WORK REQUIRED =
Please copy out every line of the listing below in which the word "hydrolase" appears.

### INPUT RECORDS

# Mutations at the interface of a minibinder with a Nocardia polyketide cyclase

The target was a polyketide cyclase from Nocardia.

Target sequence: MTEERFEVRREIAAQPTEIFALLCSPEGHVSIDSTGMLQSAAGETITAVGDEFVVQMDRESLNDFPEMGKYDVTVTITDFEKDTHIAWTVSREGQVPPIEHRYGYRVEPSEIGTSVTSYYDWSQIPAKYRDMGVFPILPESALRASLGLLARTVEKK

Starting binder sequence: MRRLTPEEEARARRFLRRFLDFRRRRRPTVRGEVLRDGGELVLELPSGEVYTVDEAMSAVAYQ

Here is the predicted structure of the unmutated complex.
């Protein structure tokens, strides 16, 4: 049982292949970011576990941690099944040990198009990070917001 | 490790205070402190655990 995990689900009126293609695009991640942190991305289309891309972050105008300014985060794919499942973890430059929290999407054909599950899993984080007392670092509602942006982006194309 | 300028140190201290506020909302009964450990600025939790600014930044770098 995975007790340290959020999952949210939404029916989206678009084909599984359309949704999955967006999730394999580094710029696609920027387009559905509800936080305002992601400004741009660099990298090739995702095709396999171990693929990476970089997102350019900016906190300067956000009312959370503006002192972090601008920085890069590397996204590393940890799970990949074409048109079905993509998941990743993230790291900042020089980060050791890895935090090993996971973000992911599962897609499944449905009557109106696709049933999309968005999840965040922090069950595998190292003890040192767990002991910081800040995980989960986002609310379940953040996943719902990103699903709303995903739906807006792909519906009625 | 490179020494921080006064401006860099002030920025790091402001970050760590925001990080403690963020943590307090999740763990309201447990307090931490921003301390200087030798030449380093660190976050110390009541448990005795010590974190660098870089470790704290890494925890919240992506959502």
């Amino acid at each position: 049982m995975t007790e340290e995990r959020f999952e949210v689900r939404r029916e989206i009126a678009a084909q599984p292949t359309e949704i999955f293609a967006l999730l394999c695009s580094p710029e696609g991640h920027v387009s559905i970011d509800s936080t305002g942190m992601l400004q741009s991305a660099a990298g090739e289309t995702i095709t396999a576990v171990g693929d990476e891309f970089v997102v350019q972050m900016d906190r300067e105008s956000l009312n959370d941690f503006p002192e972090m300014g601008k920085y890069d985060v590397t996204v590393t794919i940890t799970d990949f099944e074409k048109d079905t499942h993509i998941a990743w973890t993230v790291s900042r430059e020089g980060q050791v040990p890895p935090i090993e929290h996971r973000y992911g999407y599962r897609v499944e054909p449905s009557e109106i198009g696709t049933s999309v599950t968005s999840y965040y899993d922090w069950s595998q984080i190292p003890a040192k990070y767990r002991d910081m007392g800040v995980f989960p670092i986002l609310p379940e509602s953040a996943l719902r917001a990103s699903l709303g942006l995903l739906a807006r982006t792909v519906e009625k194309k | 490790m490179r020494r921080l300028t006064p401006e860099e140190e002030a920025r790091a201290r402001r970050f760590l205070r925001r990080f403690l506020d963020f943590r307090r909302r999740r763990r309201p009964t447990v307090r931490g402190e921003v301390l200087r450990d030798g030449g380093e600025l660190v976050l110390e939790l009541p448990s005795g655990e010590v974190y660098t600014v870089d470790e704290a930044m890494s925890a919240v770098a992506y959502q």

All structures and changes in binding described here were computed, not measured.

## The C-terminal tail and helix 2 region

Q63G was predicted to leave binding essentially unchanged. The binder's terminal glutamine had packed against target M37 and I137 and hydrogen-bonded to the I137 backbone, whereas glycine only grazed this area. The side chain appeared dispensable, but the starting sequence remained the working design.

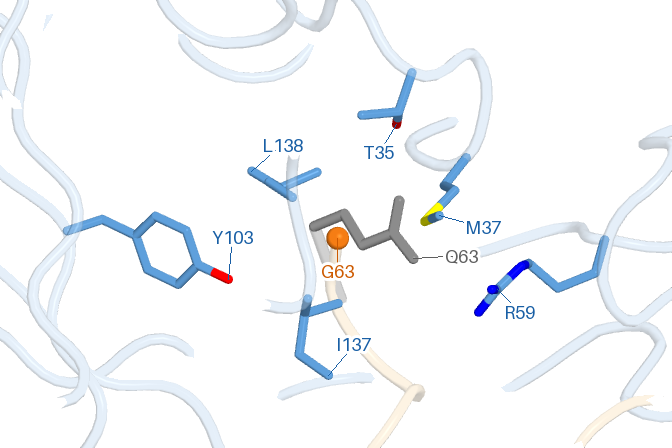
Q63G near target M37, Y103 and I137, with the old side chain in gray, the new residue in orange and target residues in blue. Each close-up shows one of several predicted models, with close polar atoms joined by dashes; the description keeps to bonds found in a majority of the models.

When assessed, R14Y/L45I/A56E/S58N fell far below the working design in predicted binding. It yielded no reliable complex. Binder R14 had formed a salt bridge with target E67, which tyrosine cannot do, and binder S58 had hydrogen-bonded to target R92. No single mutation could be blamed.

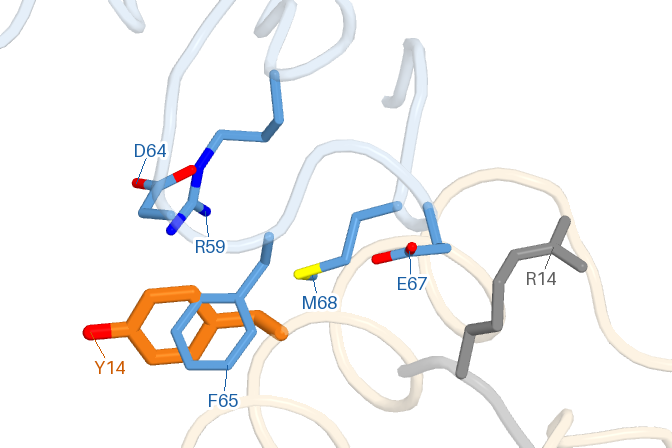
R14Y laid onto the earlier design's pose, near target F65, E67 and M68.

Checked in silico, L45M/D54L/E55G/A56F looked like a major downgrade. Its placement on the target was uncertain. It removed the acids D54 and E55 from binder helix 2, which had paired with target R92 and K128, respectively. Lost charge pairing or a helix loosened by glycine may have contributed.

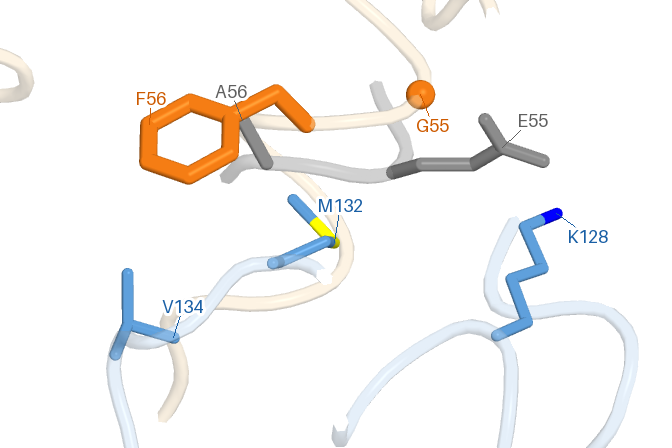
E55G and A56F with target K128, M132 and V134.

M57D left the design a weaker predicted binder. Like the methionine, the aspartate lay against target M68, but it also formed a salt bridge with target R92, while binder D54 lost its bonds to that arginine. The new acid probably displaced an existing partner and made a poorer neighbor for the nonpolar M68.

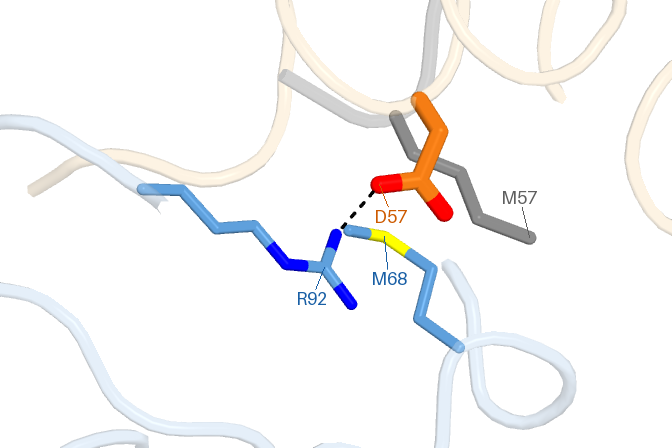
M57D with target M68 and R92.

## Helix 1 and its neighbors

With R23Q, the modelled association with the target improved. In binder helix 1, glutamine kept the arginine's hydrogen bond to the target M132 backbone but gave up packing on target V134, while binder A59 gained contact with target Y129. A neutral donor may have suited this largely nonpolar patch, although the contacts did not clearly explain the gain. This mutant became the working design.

######
### INPUT RECORDS

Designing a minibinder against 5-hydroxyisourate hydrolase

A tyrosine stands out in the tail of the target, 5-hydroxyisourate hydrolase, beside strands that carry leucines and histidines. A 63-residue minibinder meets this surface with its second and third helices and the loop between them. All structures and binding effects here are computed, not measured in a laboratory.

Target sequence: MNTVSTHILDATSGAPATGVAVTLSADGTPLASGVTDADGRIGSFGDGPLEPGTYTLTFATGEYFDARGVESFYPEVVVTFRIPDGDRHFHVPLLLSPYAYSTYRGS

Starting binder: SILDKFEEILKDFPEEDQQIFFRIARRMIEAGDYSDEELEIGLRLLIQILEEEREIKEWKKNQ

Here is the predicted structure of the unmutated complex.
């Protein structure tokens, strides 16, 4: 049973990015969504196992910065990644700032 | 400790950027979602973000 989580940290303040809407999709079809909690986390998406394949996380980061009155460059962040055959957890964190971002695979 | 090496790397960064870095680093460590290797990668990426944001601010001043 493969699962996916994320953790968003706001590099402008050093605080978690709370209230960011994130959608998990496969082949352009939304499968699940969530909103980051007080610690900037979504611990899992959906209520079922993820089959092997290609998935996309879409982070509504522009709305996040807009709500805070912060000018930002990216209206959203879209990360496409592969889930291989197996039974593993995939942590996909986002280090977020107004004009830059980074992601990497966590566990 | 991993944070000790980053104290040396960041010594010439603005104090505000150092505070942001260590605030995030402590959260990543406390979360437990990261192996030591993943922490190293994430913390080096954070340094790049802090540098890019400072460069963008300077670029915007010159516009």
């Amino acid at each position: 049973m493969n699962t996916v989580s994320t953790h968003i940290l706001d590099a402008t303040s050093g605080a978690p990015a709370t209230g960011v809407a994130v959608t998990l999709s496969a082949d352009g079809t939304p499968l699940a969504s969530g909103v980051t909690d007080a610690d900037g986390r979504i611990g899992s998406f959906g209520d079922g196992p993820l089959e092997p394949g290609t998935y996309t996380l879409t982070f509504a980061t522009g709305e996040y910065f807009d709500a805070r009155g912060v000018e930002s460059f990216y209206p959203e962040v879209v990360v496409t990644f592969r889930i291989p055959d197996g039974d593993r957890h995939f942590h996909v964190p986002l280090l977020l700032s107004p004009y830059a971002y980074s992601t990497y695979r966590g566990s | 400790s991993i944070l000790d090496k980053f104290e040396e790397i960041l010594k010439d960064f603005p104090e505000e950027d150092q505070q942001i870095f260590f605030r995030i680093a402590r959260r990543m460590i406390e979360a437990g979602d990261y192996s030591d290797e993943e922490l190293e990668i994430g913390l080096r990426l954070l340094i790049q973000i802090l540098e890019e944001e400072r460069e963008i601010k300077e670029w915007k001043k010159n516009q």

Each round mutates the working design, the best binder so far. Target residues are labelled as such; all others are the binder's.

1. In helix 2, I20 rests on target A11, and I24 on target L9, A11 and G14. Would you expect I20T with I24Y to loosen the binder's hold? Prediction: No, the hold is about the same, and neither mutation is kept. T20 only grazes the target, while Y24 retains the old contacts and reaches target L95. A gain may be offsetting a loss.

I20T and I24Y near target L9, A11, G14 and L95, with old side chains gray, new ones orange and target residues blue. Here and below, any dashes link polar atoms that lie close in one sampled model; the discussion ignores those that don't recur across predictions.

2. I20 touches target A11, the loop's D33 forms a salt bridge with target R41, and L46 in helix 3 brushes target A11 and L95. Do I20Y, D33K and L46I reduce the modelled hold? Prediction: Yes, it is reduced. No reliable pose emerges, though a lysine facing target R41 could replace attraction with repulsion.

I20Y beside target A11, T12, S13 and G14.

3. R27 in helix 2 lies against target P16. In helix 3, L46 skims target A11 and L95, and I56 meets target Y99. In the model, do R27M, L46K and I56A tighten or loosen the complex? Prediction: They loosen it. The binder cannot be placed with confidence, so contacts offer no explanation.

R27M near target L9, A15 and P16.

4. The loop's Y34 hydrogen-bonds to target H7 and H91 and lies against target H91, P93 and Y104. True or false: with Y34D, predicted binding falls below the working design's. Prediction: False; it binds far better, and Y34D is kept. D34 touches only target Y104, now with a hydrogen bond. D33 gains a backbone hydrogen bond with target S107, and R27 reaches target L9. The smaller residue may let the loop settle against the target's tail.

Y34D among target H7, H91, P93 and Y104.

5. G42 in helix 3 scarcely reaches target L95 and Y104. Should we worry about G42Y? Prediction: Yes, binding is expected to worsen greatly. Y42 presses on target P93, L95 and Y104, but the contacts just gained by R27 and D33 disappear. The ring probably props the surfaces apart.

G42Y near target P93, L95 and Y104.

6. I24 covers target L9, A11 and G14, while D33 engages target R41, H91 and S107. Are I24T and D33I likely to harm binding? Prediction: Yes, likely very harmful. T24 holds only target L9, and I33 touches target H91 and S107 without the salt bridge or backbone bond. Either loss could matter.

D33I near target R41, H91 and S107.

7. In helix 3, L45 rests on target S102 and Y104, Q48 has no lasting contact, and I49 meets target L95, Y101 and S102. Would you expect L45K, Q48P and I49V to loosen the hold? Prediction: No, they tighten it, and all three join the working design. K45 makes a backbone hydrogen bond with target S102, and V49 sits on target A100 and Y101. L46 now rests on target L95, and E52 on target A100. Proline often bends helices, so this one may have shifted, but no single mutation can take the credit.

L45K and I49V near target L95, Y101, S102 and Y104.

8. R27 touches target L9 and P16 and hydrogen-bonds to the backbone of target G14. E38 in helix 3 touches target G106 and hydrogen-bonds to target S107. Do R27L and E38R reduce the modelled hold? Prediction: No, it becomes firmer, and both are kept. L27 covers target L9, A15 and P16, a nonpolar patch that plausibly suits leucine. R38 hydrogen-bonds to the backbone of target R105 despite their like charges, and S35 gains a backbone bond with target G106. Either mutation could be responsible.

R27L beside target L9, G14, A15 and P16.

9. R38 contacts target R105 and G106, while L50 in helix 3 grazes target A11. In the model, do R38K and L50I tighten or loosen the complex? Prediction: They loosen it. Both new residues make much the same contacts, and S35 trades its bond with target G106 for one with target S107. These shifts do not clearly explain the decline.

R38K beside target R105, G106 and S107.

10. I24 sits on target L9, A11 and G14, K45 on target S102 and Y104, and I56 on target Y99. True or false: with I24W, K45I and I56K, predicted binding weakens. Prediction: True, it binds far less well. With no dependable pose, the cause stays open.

######

EXERCISE RESPONSE =
Designing a minibinder against 5-hydroxyisourate hydrolase
A tyrosine stands out in the tail of the target, 5-hydroxyisourate hydrolase, beside strands that carry leucines and histidines. A 63-residue minibinder meets this surface with its second and third helices and the loop between them. All structures and binding effects here are computed, not measured in a laboratory.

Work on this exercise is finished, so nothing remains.